The box remains, a little battered, but still in use and Ruby is still keen to get involved in our home-made Christmas. Aged 6, she does have stronger ideas about what she would like to make, however, often featuring modelling clay, you know the stuff that dries and hardens overnight. The sort that is often found lurking under the table/behind chairs in this house. Her ideas are often a tad ambitious; last year it was, “I know, let’s make cups and saucers.”
Little jars of Dukkah, an earthy Egyptian blend of nuts and spices are another favourite home-made gift of mine and I like the way they suggest a Three Kings Eastern exoticsm meets traditional English Christmas (in my mind anyway!). Nuts and spices were rightly celebrated in Elizabethan times as treats worthy of Christmas feasting and as Dukkah stores well, it can be made ahead of the festivities, when hopefully all is still calm in the kitchen.
The pestle and mortar pounding is good fun but straightforward for little helpers and it’s worth saving a jar for yourself to eat with Christmas leftovers; added to olive oil and dried mint if you have it, Dukkah makes a great dip. I also have membrillo centred plans for the last few Quince, still scenting the room with their wonderful aroma.
Much as the pairing of sweetly fragrant quince jelly and salty Spanish cheese feels like a contemporary food fashion, I think it fits well with a traditional Christmas. After all, quinces, along with fruits, nuts and spices would’ve featured in an Elizabethan Christmas feast. Edible decorations and greenery brought in as garlands would’ve been a key part too of course and, inspired by Anne of Life in Mud Spattered Boots’ lovely rustic wreaths I have weekend plans for transforming hedgerow bounty.

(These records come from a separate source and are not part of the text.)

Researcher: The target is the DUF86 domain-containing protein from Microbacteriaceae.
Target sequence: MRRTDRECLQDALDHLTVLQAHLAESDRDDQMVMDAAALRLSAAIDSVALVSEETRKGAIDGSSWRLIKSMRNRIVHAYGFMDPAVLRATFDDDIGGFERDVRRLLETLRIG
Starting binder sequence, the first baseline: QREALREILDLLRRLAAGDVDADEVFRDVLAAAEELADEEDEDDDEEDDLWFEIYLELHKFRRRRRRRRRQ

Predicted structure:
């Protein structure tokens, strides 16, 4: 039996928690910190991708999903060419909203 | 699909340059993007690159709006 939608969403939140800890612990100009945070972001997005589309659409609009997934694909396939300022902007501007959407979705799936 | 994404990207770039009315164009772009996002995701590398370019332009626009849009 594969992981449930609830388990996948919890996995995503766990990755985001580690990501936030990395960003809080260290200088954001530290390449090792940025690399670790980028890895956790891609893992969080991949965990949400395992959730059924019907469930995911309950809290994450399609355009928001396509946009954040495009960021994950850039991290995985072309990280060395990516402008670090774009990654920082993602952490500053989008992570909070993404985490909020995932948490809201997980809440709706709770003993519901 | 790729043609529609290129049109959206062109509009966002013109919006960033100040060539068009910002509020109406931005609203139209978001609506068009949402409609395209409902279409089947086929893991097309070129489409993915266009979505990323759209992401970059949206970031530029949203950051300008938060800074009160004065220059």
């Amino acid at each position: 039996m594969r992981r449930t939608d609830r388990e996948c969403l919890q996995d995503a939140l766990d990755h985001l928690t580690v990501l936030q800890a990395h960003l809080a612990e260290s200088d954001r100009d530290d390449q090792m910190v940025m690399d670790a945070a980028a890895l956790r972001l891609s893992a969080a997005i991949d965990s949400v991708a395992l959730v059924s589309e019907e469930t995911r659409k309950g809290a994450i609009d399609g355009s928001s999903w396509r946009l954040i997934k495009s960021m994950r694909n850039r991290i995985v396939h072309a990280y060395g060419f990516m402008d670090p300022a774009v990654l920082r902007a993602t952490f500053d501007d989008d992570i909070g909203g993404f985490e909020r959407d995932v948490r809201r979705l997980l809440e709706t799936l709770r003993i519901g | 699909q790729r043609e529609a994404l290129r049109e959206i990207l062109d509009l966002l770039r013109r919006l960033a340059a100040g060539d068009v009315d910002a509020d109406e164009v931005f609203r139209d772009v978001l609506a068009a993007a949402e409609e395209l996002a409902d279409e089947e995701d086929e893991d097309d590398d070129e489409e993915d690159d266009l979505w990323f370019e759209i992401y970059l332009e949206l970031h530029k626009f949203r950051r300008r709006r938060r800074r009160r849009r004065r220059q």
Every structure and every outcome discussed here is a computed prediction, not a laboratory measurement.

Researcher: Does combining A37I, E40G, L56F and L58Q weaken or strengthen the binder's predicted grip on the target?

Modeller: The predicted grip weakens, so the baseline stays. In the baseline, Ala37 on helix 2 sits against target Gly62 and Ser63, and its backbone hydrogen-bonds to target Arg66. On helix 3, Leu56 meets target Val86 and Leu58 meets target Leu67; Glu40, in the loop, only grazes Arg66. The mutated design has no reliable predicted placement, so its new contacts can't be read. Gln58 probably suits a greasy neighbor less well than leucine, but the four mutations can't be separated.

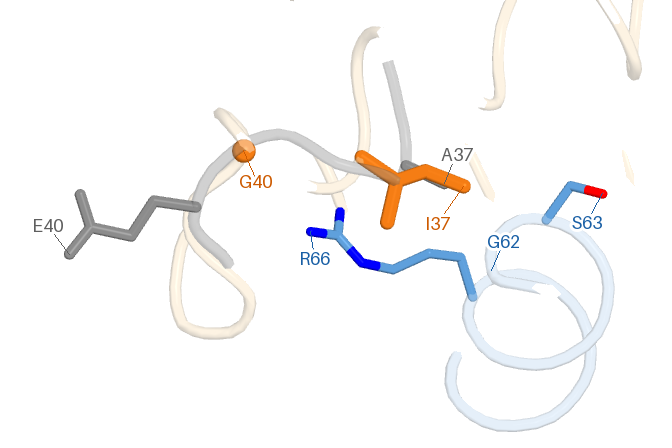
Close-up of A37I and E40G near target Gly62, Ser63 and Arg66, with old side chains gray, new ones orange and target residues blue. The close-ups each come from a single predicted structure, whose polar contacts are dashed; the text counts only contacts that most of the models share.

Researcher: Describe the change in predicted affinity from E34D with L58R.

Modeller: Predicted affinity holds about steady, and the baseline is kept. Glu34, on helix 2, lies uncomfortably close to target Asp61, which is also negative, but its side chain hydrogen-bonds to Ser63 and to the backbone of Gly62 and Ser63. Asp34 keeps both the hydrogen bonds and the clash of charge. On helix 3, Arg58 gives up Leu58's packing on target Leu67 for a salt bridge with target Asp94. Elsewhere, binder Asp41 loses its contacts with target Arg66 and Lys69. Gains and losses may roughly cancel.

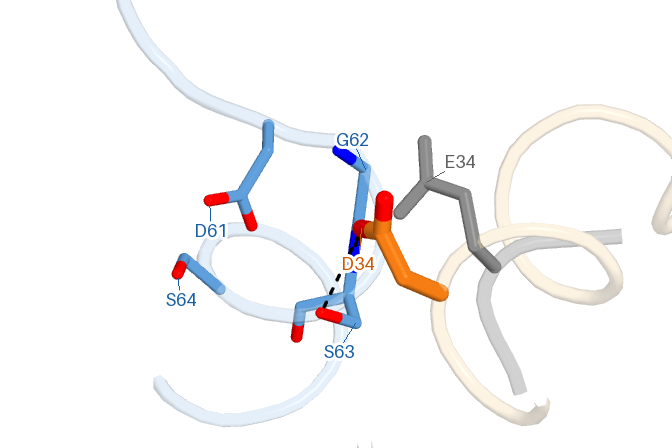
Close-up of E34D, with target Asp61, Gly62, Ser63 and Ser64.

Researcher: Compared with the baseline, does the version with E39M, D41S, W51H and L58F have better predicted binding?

Before I get carried away though, I must remember that I still have work deadlines to meet, a very scruffy house to get ready for family visitors and we’re nearly into the last lovely but very busy week of carols, school nativity and parties. As usual no doubt lots of my plans will be abandoned as I try to enjoy it all rather than race around getting frazzled. But trying a few new home-made things each year along with making the old favourites such as spiced biscuits for the tree, and involving Ruby as much as possible, does feel to me like it’s properly Christmas. Even if we do end up with a very messy, sticky, glittery house along the way!